How to Get Epoch Timestamps in Go
Working with epoch timestamps in Go. Get current Unix time, convert between time.Time and epoch, and handle nanosecond precision timestamps.
Programming
Detailed Explanation
Epoch Timestamps in Go
Go's time package provides clean, explicit methods for working with Unix timestamps. Go supports seconds, milliseconds, microseconds, and nanoseconds precision.
Getting the Current Epoch
package main
import (
"fmt"
"time"
)
func main() {
now := time.Now()
// Seconds
fmt.Println(now.Unix()) // 1705312200
// Milliseconds
fmt.Println(now.UnixMilli()) // 1705312200000
// Microseconds
fmt.Println(now.UnixMicro()) // 1705312200000000
// Nanoseconds
fmt.Println(now.UnixNano()) // 1705312200000000000
}
Converting Epoch to time.Time
// From seconds
t := time.Unix(1705312200, 0)
fmt.Println(t.UTC()) // 2024-01-15 09:30:00 +0000 UTC
// From milliseconds
t = time.UnixMilli(1705312200000)
// From nanoseconds
t = time.Unix(0, 1705312200000000000)
Formatting
Go uses a unique reference time layout: Mon Jan 2 15:04:05 MST 2006
t := time.Unix(1705312200, 0).UTC()
// ISO 8601
fmt.Println(t.Format(time.RFC3339))
// "2024-01-15T09:30:00Z"
// Custom format
fmt.Println(t.Format("2006-01-02 15:04:05"))
// "2024-01-15 09:30:00"
Countdown Calculation
target := time.Date(2025, 1, 1, 0, 0, 0, 0, time.UTC)
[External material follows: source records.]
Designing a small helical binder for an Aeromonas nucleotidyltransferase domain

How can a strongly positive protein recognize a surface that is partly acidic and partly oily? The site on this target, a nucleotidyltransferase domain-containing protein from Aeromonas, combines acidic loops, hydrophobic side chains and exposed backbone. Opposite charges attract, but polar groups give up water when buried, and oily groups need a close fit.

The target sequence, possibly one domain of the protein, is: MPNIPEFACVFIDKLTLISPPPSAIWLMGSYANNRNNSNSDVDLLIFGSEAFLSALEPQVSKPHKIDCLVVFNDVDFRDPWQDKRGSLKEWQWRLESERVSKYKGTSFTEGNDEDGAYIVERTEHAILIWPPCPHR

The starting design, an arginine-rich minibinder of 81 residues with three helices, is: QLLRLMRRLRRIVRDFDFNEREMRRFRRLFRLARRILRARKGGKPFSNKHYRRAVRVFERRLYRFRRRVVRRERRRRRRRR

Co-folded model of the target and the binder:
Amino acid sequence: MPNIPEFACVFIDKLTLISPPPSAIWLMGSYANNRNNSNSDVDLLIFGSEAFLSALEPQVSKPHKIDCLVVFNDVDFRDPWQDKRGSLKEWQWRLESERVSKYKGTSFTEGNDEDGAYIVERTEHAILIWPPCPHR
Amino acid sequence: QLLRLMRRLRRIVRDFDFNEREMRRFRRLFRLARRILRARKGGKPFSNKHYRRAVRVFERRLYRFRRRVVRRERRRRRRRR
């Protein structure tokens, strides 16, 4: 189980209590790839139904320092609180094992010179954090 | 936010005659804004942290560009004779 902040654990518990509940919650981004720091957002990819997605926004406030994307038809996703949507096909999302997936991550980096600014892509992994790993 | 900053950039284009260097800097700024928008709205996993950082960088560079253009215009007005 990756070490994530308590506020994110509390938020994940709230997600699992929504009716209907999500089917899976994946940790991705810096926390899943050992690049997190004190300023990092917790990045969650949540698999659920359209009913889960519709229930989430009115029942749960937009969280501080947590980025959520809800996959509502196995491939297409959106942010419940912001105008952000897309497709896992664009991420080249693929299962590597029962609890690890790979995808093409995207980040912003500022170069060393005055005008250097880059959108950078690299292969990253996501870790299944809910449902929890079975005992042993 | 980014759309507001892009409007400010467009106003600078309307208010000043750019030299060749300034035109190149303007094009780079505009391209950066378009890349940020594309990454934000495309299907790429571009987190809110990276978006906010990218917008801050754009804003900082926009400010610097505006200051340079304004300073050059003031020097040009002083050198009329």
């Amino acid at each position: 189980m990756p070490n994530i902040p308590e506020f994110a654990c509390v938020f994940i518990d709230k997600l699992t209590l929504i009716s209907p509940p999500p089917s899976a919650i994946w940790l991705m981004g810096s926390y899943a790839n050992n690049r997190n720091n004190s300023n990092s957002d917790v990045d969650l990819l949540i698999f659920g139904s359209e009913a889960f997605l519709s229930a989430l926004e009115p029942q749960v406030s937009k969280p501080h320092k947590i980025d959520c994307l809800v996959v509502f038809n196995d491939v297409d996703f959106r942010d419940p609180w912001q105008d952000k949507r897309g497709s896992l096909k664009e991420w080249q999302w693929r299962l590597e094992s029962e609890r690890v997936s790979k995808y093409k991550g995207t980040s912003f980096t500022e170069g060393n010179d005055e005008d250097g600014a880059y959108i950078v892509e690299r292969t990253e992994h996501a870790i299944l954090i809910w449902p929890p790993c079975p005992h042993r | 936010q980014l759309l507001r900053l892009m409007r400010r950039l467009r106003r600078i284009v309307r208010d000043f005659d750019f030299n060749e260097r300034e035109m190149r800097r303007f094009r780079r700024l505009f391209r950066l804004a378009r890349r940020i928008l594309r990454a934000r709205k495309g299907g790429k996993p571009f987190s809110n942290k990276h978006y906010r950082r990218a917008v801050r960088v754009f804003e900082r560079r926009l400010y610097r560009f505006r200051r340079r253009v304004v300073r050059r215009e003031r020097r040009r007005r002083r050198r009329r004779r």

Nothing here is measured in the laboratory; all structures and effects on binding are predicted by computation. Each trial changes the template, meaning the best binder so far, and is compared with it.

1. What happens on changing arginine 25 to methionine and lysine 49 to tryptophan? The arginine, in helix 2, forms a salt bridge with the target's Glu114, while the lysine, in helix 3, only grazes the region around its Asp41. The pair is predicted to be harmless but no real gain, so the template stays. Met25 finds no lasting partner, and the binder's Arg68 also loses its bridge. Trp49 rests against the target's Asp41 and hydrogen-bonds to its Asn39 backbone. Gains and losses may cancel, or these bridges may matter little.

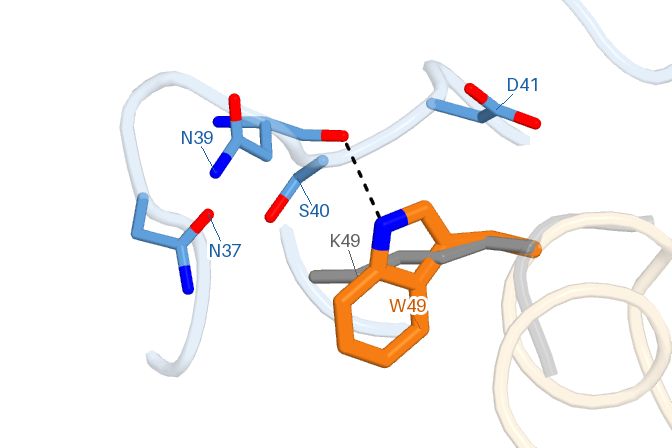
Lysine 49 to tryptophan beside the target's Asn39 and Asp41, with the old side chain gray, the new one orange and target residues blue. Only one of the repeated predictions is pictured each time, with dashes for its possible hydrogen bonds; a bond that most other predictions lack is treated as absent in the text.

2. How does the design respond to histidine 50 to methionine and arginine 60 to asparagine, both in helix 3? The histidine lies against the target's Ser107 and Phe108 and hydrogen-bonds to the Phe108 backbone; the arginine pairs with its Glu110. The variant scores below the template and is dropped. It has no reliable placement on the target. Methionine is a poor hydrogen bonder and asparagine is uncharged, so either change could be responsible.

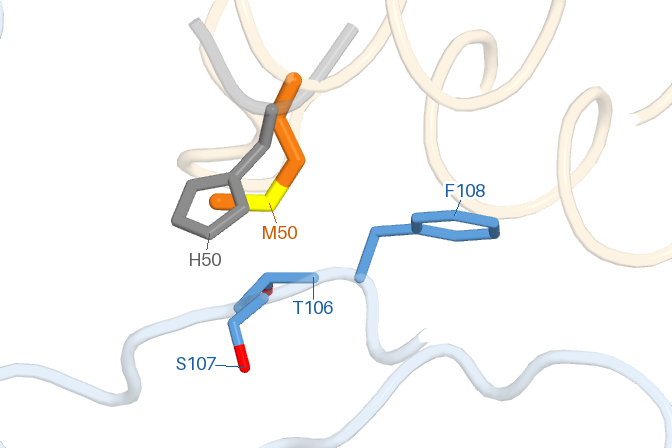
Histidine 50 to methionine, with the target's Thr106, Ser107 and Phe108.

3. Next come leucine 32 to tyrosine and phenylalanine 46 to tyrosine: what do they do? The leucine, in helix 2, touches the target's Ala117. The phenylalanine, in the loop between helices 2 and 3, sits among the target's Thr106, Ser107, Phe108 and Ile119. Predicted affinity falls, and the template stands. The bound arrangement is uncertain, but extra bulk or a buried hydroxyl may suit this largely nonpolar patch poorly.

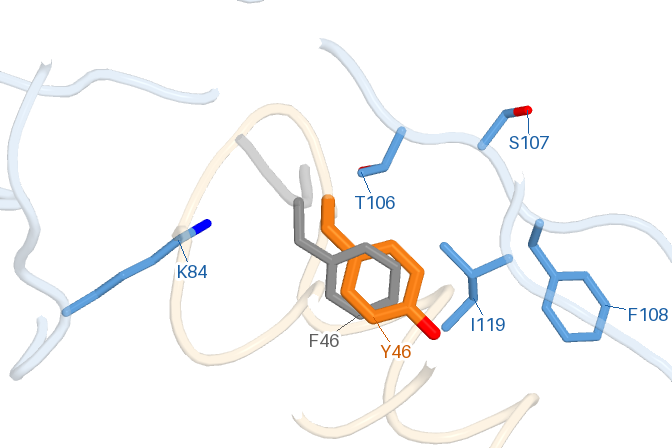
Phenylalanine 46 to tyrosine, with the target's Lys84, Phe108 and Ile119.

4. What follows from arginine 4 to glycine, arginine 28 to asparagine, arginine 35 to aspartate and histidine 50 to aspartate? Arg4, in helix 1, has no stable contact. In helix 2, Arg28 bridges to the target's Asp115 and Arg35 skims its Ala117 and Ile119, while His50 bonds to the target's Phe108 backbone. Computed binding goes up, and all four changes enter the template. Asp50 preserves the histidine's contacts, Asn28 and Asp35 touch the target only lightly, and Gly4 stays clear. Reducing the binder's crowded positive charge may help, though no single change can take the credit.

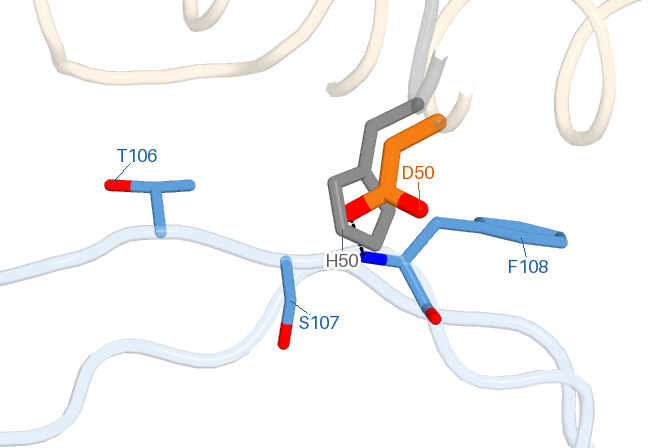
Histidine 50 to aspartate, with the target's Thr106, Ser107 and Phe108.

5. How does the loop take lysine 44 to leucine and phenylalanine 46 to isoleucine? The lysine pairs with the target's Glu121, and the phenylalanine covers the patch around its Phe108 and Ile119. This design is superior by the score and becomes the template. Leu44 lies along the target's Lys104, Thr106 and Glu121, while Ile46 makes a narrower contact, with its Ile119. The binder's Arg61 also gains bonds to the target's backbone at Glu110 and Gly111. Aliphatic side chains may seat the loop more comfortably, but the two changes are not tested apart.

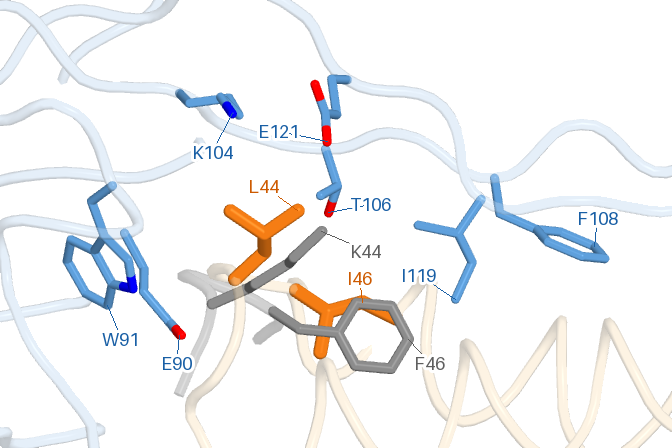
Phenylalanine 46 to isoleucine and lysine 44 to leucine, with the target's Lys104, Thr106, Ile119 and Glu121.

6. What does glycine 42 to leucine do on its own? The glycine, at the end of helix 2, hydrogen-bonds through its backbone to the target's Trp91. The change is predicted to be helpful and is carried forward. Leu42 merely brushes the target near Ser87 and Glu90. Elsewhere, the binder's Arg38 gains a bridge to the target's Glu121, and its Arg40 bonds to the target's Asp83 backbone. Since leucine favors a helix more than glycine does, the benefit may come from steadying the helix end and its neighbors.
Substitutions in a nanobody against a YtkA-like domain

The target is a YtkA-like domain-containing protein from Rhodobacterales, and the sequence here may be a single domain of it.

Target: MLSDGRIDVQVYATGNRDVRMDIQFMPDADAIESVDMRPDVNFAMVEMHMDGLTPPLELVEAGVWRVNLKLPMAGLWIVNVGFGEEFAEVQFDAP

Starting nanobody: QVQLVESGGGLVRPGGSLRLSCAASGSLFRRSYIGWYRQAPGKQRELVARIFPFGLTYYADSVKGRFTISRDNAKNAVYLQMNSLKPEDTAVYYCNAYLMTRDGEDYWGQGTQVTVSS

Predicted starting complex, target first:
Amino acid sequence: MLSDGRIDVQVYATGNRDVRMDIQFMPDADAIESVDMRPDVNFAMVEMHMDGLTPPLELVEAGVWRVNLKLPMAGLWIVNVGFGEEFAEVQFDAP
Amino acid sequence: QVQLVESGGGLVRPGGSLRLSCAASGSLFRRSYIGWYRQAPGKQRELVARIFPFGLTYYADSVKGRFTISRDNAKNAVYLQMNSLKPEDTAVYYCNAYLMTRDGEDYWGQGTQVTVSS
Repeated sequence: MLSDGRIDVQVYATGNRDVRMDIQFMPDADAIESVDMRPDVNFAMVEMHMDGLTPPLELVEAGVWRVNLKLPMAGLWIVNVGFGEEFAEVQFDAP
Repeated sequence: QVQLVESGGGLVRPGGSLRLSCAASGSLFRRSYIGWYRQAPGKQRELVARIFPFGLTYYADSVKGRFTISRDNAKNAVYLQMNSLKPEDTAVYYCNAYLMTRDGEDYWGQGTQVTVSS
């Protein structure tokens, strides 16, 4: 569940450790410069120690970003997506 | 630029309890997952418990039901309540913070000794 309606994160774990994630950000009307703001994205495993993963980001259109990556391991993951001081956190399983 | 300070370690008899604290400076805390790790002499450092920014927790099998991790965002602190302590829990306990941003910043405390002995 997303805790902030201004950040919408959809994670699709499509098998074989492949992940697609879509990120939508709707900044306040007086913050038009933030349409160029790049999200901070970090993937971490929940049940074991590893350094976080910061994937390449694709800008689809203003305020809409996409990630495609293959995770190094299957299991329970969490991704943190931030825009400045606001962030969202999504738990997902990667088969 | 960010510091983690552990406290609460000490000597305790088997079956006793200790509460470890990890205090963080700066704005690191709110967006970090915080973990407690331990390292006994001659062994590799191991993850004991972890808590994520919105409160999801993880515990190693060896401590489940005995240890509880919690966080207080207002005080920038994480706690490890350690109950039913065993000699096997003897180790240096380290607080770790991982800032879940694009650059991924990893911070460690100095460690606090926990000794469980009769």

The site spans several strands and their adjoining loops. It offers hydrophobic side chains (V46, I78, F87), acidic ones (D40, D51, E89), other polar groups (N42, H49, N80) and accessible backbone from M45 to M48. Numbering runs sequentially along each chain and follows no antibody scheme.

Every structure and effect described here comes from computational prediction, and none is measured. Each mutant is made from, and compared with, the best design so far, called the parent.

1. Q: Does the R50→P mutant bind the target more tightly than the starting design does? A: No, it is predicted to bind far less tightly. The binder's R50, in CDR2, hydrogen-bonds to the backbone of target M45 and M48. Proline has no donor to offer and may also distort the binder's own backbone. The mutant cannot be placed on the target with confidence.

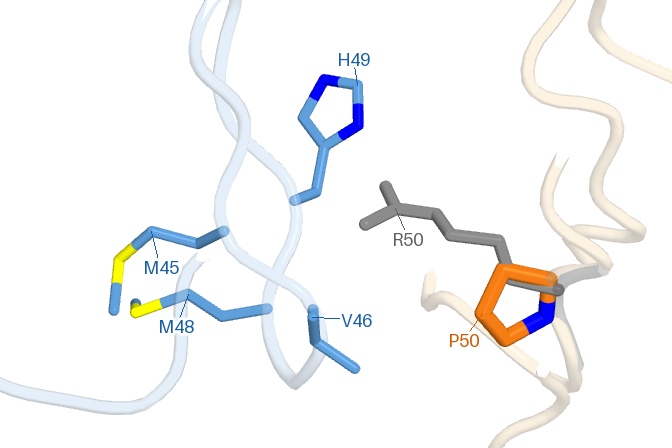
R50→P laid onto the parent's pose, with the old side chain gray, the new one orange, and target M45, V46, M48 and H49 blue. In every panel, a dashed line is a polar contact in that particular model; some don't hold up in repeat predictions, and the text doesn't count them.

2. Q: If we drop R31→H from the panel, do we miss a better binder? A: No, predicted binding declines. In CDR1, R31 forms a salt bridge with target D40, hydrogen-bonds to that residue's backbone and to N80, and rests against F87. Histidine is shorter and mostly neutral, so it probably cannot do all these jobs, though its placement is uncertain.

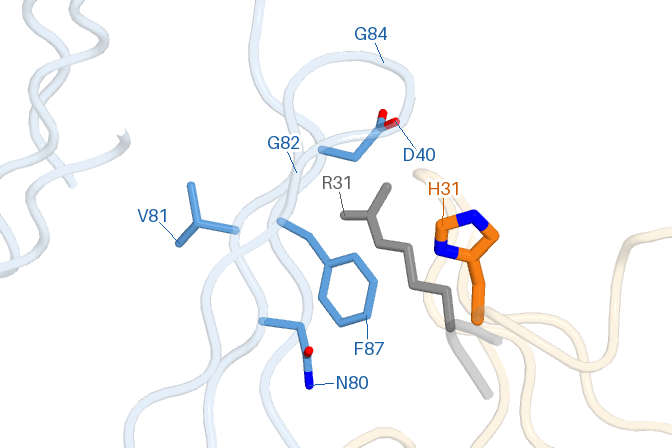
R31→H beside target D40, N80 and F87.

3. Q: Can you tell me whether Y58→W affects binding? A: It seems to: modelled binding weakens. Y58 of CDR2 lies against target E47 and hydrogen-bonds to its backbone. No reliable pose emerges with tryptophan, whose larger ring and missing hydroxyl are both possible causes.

remaining := time.Until(target)
days := int(remaining.Hours()) / 24
hours := int(remaining.Hours()) % 24
minutes := int(remaining.Minutes()) % 60
seconds := int(remaining.Seconds()) % 60
fmt.Printf("%dd %dh %dm %ds\n", days, hours, minutes, seconds)
Best Practices
- Always use
time.UTC()when converting to/from epoch to avoid timezone bugs - Use
time.Unix()for seconds,time.UnixMilli()for milliseconds — never multiply manually - Go's zero value for
time.Timeis January 1, year 1, not the Unix epoch - Use
time.Durationfor intervals rather than raw integer arithmetic
Use Case
Reference this when building Go services that handle timestamps in APIs, databases, or message queues. Go's explicit Unix time methods prevent many common mistakes, but understanding the patterns is still essential for reliable time handling.